» **WHAT THIS TASK INVOLVES**
Output the records exactly, and drop each picture.

» **INFORMATION SUPPLIED**
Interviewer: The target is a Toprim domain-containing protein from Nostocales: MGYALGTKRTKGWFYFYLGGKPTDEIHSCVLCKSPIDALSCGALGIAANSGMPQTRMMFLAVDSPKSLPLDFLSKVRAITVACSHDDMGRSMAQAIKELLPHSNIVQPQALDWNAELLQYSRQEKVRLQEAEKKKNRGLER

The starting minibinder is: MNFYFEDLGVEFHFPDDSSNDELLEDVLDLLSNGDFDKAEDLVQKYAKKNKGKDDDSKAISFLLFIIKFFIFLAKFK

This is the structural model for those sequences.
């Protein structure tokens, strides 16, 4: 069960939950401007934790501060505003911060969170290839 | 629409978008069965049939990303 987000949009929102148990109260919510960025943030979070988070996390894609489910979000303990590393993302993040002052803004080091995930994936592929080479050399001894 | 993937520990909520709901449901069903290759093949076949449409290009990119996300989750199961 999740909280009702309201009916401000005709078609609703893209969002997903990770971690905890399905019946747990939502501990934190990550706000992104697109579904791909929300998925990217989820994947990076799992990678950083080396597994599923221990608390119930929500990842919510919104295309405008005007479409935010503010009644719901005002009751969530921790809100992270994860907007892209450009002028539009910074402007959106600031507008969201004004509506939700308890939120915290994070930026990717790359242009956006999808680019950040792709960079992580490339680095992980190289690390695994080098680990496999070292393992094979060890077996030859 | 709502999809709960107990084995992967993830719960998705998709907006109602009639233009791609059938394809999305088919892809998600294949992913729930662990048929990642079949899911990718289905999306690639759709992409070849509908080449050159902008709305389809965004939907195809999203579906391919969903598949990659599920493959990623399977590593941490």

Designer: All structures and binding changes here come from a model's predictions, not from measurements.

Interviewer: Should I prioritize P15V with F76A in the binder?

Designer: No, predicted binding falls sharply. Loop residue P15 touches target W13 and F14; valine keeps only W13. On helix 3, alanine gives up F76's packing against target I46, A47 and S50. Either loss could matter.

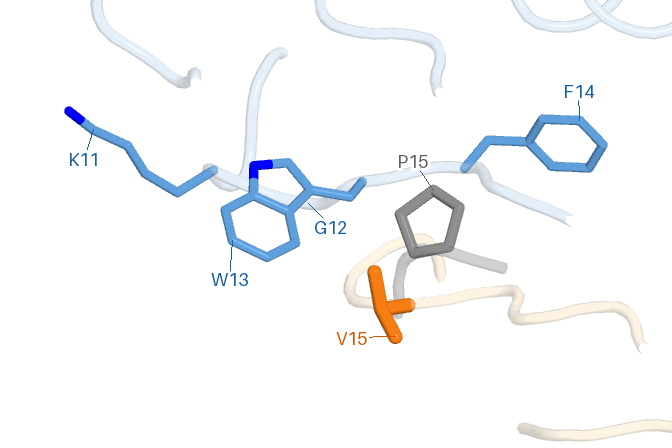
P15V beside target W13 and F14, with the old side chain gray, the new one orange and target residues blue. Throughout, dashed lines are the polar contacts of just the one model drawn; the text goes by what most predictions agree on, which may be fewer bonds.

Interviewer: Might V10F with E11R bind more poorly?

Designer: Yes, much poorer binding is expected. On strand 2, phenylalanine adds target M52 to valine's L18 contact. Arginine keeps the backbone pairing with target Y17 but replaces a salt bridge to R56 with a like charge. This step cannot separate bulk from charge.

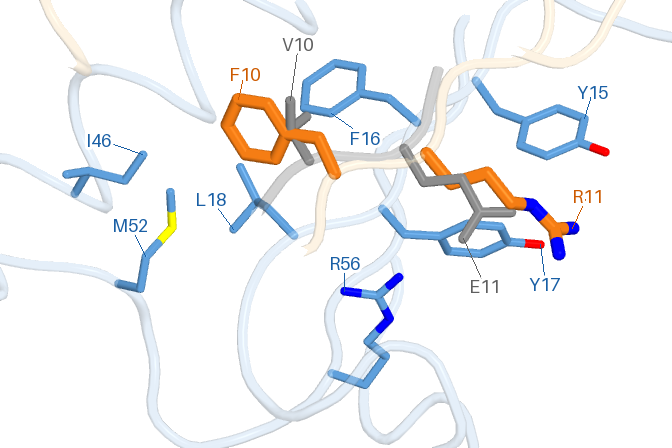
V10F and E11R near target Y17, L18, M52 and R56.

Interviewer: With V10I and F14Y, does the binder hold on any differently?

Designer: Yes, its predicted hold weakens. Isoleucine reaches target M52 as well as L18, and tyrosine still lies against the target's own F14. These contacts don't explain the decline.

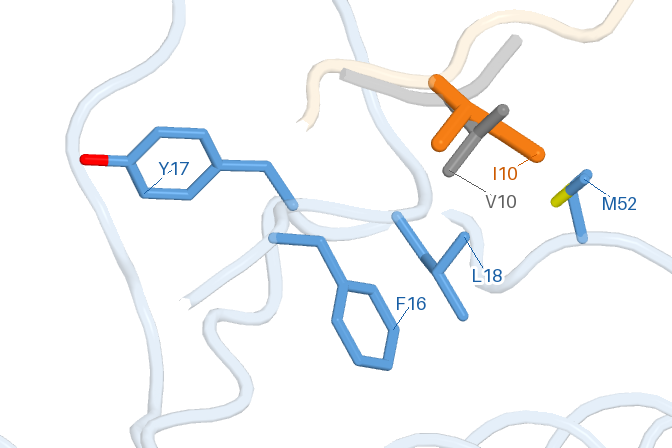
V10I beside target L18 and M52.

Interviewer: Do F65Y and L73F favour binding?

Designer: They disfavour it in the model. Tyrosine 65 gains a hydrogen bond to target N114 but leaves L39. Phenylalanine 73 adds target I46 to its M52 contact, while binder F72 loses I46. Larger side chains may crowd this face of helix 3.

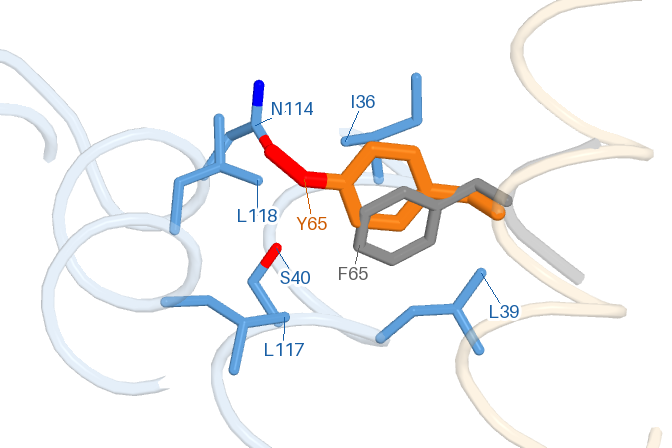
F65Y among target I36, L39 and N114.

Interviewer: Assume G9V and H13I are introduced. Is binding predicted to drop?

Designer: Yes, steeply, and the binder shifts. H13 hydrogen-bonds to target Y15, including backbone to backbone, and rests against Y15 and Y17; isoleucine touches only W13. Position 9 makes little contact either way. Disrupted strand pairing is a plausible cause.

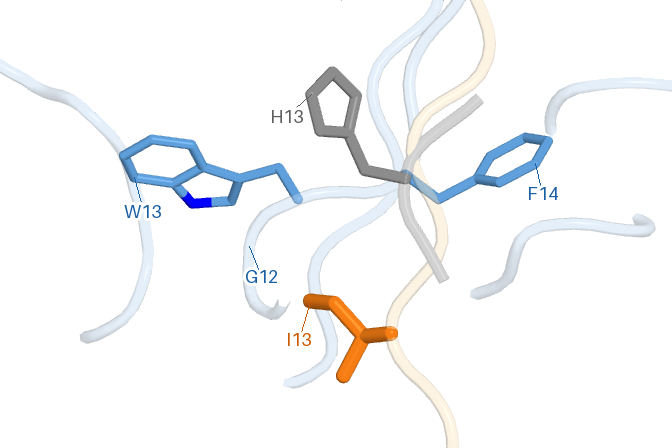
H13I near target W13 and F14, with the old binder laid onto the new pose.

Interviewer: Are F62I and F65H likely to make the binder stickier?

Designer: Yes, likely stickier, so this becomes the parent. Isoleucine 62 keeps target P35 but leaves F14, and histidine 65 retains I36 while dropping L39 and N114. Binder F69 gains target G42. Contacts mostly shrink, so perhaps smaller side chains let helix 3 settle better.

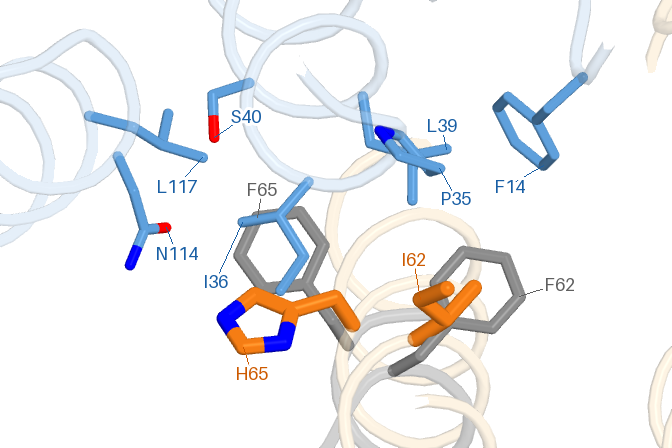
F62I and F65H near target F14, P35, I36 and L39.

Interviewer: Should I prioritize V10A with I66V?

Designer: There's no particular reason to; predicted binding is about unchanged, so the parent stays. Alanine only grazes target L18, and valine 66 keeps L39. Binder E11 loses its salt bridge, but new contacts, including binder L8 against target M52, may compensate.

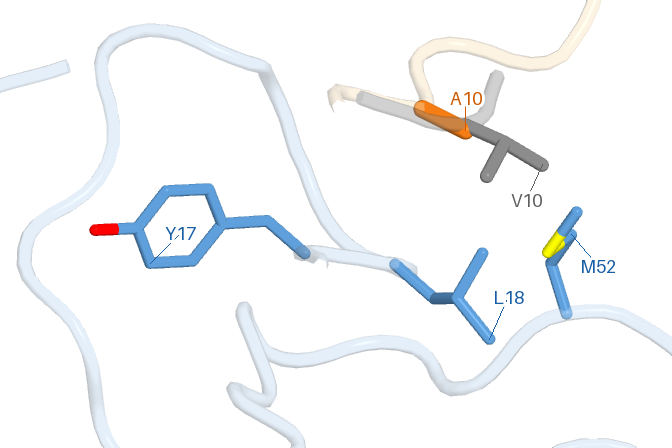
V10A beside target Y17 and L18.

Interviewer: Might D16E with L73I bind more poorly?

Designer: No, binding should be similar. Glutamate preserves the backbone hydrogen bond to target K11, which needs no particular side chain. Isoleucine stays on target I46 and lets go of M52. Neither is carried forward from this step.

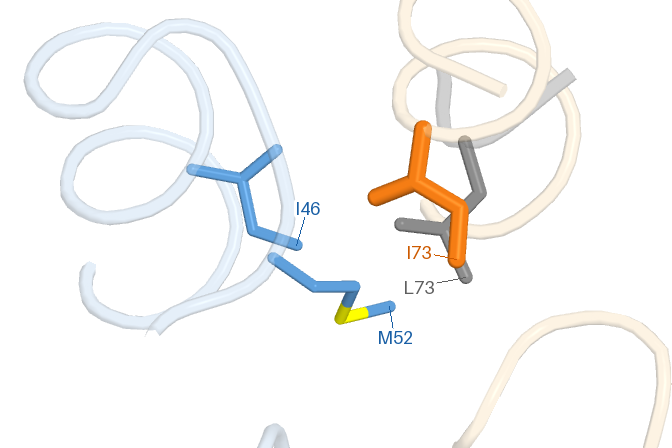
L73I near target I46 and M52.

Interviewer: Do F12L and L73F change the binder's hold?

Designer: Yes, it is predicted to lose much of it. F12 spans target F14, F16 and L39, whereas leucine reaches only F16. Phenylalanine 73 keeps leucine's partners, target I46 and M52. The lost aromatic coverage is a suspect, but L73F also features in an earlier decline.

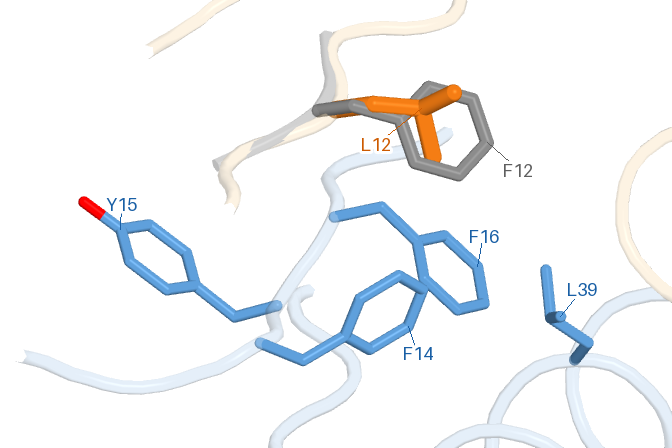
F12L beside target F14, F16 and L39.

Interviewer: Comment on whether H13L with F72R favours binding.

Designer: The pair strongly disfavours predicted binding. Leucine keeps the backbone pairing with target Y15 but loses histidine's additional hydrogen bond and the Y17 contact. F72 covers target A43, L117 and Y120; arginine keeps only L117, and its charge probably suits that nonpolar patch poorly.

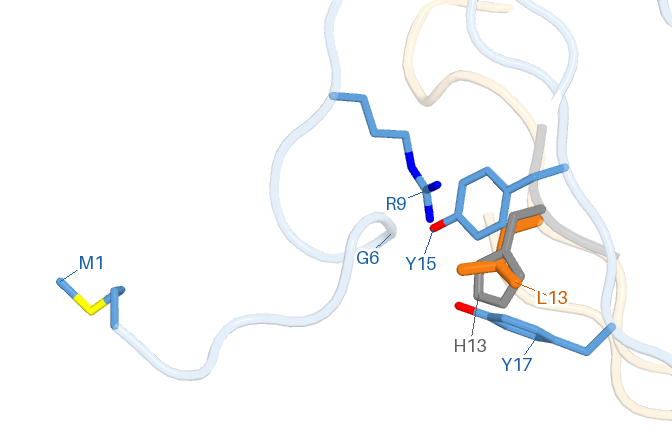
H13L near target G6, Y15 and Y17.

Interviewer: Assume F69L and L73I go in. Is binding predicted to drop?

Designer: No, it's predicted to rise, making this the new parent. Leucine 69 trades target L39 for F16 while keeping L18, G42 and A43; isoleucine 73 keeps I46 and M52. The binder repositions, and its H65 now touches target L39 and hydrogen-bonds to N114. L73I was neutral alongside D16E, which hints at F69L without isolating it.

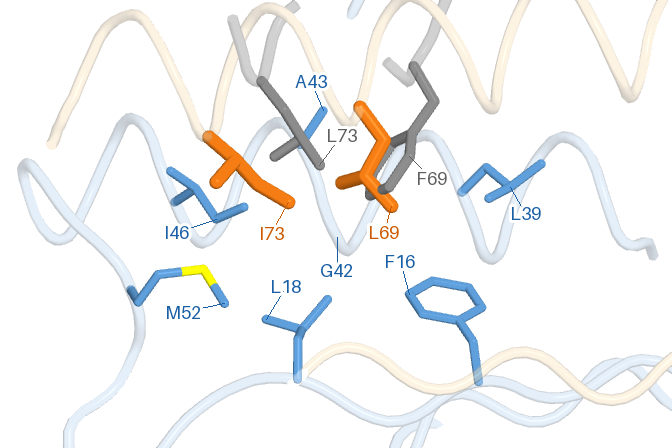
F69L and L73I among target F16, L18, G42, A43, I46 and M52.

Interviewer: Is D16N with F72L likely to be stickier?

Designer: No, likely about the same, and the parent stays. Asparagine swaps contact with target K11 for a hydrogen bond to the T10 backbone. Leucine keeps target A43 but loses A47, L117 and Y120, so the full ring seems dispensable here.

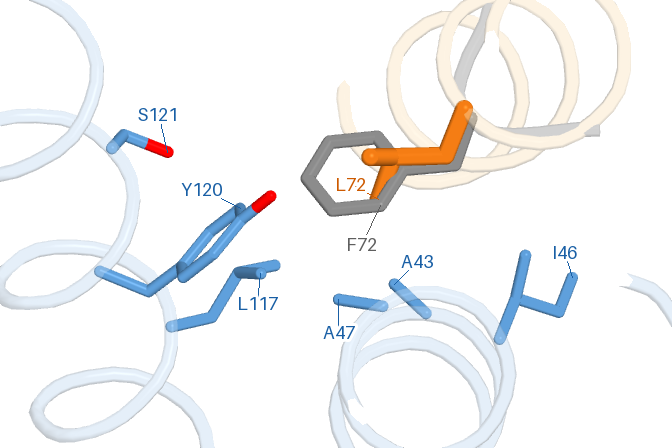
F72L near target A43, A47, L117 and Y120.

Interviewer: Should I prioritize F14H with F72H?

» **SOLVED PROBLEM**
Interviewer: The target is a Toprim domain-containing protein from Nostocales: MGYALGTKRTKGWFYFYLGGKPTDEIHSCVLCKSPIDALSCGALGIAANSGMPQTRMMFLAVDSPKSLPLDFLSKVRAITVACSHDDMGRSMAQAIKELLPHSNIVQPQALDWNAELLQYSRQEKVRLQEAEKKKNRGLER

The starting minibinder is: MNFYFEDLGVEFHFPDDSSNDELLEDVLDLLSNGDFDKAEDLVQKYAKKNKGKDDDSKAISFLLFIIKFFIFLAKFK

This is the structural model for those sequences.
């Protein structure tokens, strides 16, 4: 069960939950401007934790501060505003911060969170290839 | 629409978008069965049939990303 987000949009929102148990109260919510960025943030979070988070996390894609489910979000303990590393993302993040002052803004080091995930994936592929080479050399001894 | 993937520990909520709901449901069903290759093949076949449409290009990119996300989750199961 999740909280009702309201009916401000005709078609609703893209969002997903990770971690905890399905019946747990939502501990934190990550706000992104697109579904791909929300998925990217989820994947990076799992990678950083080396597994599923221990608390119930929500990842919510919104295309405008005007479409935010503010009644719901005002009751969530921790809100992270994860907007892209450009002028539009910074402007959106600031507008969201004004509506939700308890939120915290994070930026990717790359242009956006999808680019950040792709960079992580490339680095992980190289690390695994080098680990496999070292393992094979060890077996030859 | 709502999809709960107990084995992967993830719960998705998709907006109602009639233009791609059938394809999305088919892809998600294949992913729930662990048929990642079949899911990718289905999306690639759709992409070849509908080449050159902008709305389809965004939907195809999203579906391919969903598949990659599920493959990623399977590593941490």

Designer: All structures and binding changes here come from a model's predictions, not from measurements.

Interviewer: Should I prioritize P15V with F76A in the binder?

Designer: No, predicted binding falls sharply. Loop residue P15 touches target W13 and F14; valine keeps only W13. On helix 3, alanine gives up F76's packing against target I46, A47 and S50. Either loss could matter.

P15V beside target W13 and F14, with the old side chain gray, the new one orange and target residues blue. Throughout, dashed lines are the polar contacts of just the one model drawn; the text goes by what most predictions agree on, which may be fewer bonds.

Interviewer: Might V10F with E11R bind more poorly?

Designer: Yes, much poorer binding is expected. On strand 2, phenylalanine adds target M52 to valine's L18 contact. Arginine keeps the backbone pairing with target Y17 but replaces a salt bridge to R56 with a like charge. This step cannot separate bulk from charge.

V10F and E11R near target Y17, L18, M52 and R56.

Interviewer: With V10I and F14Y, does the binder hold on any differently?

Designer: Yes, its predicted hold weakens. Isoleucine reaches target M52 as well as L18, and tyrosine still lies against the target's own F14. These contacts don't explain the decline.

V10I beside target L18 and M52.

Interviewer: Do F65Y and L73F favour binding?

Designer: They disfavour it in the model. Tyrosine 65 gains a hydrogen bond to target N114 but leaves L39. Phenylalanine 73 adds target I46 to its M52 contact, while binder F72 loses I46. Larger side chains may crowd this face of helix 3.

F65Y among target I36, L39 and N114.

Interviewer: Assume G9V and H13I are introduced. Is binding predicted to drop?

Designer: Yes, steeply, and the binder shifts. H13 hydrogen-bonds to target Y15, including backbone to backbone, and rests against Y15 and Y17; isoleucine touches only W13. Position 9 makes little contact either way. Disrupted strand pairing is a plausible cause.

H13I near target W13 and F14, with the old binder laid onto the new pose.

Interviewer: Are F62I and F65H likely to make the binder stickier?

Designer: Yes, likely stickier, so this becomes the parent. Isoleucine 62 keeps target P35 but leaves F14, and histidine 65 retains I36 while dropping L39 and N114. Binder F69 gains target G42. Contacts mostly shrink, so perhaps smaller side chains let helix 3 settle better.

F62I and F65H near target F14, P35, I36 and L39.

Interviewer: Should I prioritize V10A with I66V?

Designer: There's no particular reason to; predicted binding is about unchanged, so the parent stays. Alanine only grazes target L18, and valine 66 keeps L39. Binder E11 loses its salt bridge, but new contacts, including binder L8 against target M52, may compensate.

V10A beside target Y17 and L18.

Interviewer: Might D16E with L73I bind more poorly?

Designer: No, binding should be similar. Glutamate preserves the backbone hydrogen bond to target K11, which needs no particular side chain. Isoleucine stays on target I46 and lets go of M52. Neither is carried forward from this step.

L73I near target I46 and M52.

Interviewer: Do F12L and L73F change the binder's hold?

Designer: Yes, it is predicted to lose much of it. F12 spans target F14, F16 and L39, whereas leucine reaches only F16. Phenylalanine 73 keeps leucine's partners, target I46 and M52. The lost aromatic coverage is a suspect, but L73F also features in an earlier decline.

F12L beside target F14, F16 and L39.

Interviewer: Comment on whether H13L with F72R favours binding.

Designer: The pair strongly disfavours predicted binding. Leucine keeps the backbone pairing with target Y15 but loses histidine's additional hydrogen bond and the Y17 contact. F72 covers target A43, L117 and Y120; arginine keeps only L117, and its charge probably suits that nonpolar patch poorly.

H13L near target G6, Y15 and Y17.

Interviewer: Assume F69L and L73I go in. Is binding predicted to drop?

Designer: No, it's predicted to rise, making this the new parent. Leucine 69 trades target L39 for F16 while keeping L18, G42 and A43; isoleucine 73 keeps I46 and M52. The binder repositions, and its H65 now touches target L39 and hydrogen-bonds to N114. L73I was neutral alongside D16E, which hints at F69L without isolating it.

F69L and L73I among target F16, L18, G42, A43, I46 and M52.

Interviewer: Is D16N with F72L likely to be stickier?

Designer: No, likely about the same, and the parent stays. Asparagine swaps contact with target K11 for a hydrogen bond to the T10 backbone. Leucine keeps target A43 but loses A47, L117 and Y120, so the full ring seems dispensable here.

F72L near target A43, A47, L117 and Y120.

Interviewer: Should I prioritize F14H with F72H?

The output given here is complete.